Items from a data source
· · · · ·
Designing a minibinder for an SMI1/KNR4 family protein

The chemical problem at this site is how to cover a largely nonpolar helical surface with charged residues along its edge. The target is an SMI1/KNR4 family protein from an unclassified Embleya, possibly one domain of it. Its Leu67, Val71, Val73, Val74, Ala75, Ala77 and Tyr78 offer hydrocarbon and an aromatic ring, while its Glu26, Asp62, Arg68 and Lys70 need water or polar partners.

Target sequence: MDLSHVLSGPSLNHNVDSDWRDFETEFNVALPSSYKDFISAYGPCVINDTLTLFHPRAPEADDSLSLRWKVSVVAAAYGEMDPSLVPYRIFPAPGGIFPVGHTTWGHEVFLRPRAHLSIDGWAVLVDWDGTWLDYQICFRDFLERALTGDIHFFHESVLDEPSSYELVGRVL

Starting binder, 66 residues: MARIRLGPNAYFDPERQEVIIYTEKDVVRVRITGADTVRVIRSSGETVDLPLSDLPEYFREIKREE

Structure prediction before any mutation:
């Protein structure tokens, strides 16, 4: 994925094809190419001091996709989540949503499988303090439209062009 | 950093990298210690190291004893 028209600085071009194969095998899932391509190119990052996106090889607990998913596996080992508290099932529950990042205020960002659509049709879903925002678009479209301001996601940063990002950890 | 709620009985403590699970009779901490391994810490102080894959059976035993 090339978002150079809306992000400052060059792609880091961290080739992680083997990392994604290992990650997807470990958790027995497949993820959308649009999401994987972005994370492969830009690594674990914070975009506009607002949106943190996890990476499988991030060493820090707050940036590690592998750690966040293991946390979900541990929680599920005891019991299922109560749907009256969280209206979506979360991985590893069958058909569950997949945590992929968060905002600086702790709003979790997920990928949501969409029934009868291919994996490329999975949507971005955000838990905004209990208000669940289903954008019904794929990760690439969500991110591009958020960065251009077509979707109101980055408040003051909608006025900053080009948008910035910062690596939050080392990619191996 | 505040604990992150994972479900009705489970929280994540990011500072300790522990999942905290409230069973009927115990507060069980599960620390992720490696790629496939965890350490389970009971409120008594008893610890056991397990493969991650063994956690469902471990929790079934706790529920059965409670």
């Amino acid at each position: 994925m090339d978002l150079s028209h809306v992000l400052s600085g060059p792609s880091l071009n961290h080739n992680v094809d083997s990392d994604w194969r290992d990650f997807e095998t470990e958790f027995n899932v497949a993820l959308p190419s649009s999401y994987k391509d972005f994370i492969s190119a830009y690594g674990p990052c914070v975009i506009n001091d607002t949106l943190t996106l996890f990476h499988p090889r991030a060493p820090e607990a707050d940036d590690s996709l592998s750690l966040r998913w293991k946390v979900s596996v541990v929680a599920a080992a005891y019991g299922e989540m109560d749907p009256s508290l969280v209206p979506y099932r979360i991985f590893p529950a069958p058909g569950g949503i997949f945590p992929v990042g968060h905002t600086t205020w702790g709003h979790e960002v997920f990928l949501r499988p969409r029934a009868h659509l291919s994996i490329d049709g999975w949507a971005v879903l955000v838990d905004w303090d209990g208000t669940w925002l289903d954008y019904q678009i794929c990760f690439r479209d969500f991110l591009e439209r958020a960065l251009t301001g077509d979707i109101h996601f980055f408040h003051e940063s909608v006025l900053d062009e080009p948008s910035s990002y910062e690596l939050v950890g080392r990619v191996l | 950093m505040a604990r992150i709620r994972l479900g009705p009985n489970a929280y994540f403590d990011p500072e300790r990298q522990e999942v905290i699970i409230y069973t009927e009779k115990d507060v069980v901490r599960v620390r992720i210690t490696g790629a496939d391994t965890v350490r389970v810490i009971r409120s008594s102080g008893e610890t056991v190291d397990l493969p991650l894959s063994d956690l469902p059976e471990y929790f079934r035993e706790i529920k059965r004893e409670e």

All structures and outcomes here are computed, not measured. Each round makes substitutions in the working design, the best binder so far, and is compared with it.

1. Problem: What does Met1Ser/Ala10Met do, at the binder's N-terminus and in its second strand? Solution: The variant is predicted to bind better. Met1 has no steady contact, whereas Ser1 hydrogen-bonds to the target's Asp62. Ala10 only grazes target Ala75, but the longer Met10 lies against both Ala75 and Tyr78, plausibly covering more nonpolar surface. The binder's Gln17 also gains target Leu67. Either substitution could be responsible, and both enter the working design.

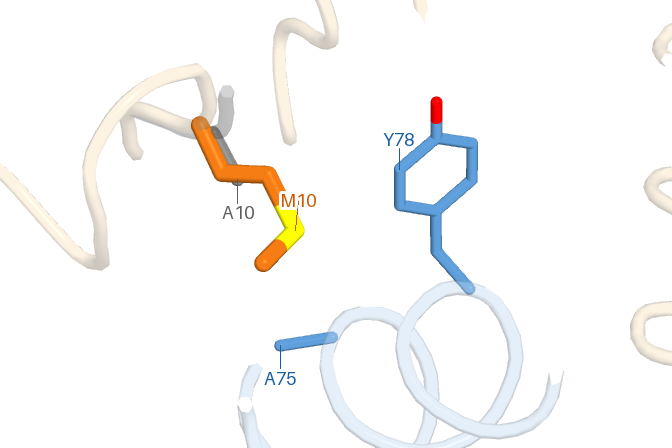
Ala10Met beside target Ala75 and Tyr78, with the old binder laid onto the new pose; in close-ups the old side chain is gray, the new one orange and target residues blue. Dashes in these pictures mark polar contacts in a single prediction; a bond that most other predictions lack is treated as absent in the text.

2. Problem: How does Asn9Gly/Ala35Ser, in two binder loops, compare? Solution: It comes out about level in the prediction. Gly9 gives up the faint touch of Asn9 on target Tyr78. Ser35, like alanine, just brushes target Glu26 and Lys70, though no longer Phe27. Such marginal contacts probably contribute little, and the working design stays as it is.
· · · · ·
● YOUR TASK
Your answer must be an exact copy of every entry, with no pictures in it.

● EXERCISE OUTPUT
Designing a minibinder for an SMI1/KNR4 family protein

The chemical problem at this site is how to cover a largely nonpolar helical surface with charged residues along its edge. The target is an SMI1/KNR4 family protein from an unclassified Embleya, possibly one domain of it. Its Leu67, Val71, Val73, Val74, Ala75, Ala77 and Tyr78 offer hydrocarbon and an aromatic ring, while its Glu26, Asp62, Arg68 and Lys70 need water or polar partners.

Target sequence: MDLSHVLSGPSLNHNVDSDWRDFETEFNVALPSSYKDFISAYGPCVINDTLTLFHPRAPEADDSLSLRWKVSVVAAAYGEMDPSLVPYRIFPAPGGIFPVGHTTWGHEVFLRPRAHLSIDGWAVLVDWDGTWLDYQICFRDFLERALTGDIHFFHESVLDEPSSYELVGRVL

Starting binder, 66 residues: MARIRLGPNAYFDPERQEVIIYTEKDVVRVRITGADTVRVIRSSGETVDLPLSDLPEYFREIKREE

Structure prediction before any mutation:
């Protein structure tokens, strides 16, 4: 994925094809190419001091996709989540949503499988303090439209062009 | 950093990298210690190291004893 028209600085071009194969095998899932391509190119990052996106090889607990998913596996080992508290099932529950990042205020960002659509049709879903925002678009479209301001996601940063990002950890 | 709620009985403590699970009779901490391994810490102080894959059976035993 090339978002150079809306992000400052060059792609880091961290080739992680083997990392994604290992990650997807470990958790027995497949993820959308649009999401994987972005994370492969830009690594674990914070975009506009607002949106943190996890990476499988991030060493820090707050940036590690592998750690966040293991946390979900541990929680599920005891019991299922109560749907009256969280209206979506979360991985590893069958058909569950997949945590992929968060905002600086702790709003979790997920990928949501969409029934009868291919994996490329999975949507971005955000838990905004209990208000669940289903954008019904794929990760690439969500991110591009958020960065251009077509979707109101980055408040003051909608006025900053080009948008910035910062690596939050080392990619191996 | 505040604990992150994972479900009705489970929280994540990011500072300790522990999942905290409230069973009927115990507060069980599960620390992720490696790629496939965890350490389970009971409120008594008893610890056991397990493969991650063994956690469902471990929790079934706790529920059965409670």
């Amino acid at each position: 994925m090339d978002l150079s028209h809306v992000l400052s600085g060059p792609s880091l071009n961290h080739n992680v094809d083997s990392d994604w194969r290992d990650f997807e095998t470990e958790f027995n899932v497949a993820l959308p190419s649009s999401y994987k391509d972005f994370i492969s190119a830009y690594g674990p990052c914070v975009i506009n001091d607002t949106l943190t996106l996890f990476h499988p090889r991030a060493p820090e607990a707050d940036d590690s996709l592998s750690l966040r998913w293991k946390v979900s596996v541990v929680a599920a080992a005891y019991g299922e989540m109560d749907p009256s508290l969280v209206p979506y099932r979360i991985f590893p529950a069958p058909g569950g949503i997949f945590p992929v990042g968060h905002t600086t205020w702790g709003h979790e960002v997920f990928l949501r499988p969409r029934a009868h659509l291919s994996i490329d049709g999975w949507a971005v879903l955000v838990d905004w303090d209990g208000t669940w925002l289903d954008y019904q678009i794929c990760f690439r479209d969500f991110l591009e439209r958020a960065l251009t301001g077509d979707i109101h996601f980055f408040h003051e940063s909608v006025l900053d062009e080009p948008s910035s990002y910062e690596l939050v950890g080392r990619v191996l | 950093m505040a604990r992150i709620r994972l479900g009705p009985n489970a929280y994540f403590d990011p500072e300790r990298q522990e999942v905290i699970i409230y069973t009927e009779k115990d507060v069980v901490r599960v620390r992720i210690t490696g790629a496939d391994t965890v350490r389970v810490i009971r409120s008594s102080g008893e610890t056991v190291d397990l493969p991650l894959s063994d956690l469902p059976e471990y929790f079934r035993e706790i529920k059965r004893e409670e």

All structures and outcomes here are computed, not measured. Each round makes substitutions in the working design, the best binder so far, and is compared with it.

1. Problem: What does Met1Ser/Ala10Met do, at the binder's N-terminus and in its second strand? Solution: The variant is predicted to bind better. Met1 has no steady contact, whereas Ser1 hydrogen-bonds to the target's Asp62. Ala10 only grazes target Ala75, but the longer Met10 lies against both Ala75 and Tyr78, plausibly covering more nonpolar surface. The binder's Gln17 also gains target Leu67. Either substitution could be responsible, and both enter the working design.

Ala10Met beside target Ala75 and Tyr78, with the old binder laid onto the new pose; in close-ups the old side chain is gray, the new one orange and target residues blue. Dashes in these pictures mark polar contacts in a single prediction; a bond that most other predictions lack is treated as absent in the text.

2. Problem: How does Asn9Gly/Ala35Ser, in two binder loops, compare? Solution: It comes out about level in the prediction. Gly9 gives up the faint touch of Asn9 on target Tyr78. Ser35, like alanine, just brushes target Glu26 and Lys70, though no longer Phe27. Such marginal contacts probably contribute little, and the working design stays as it is.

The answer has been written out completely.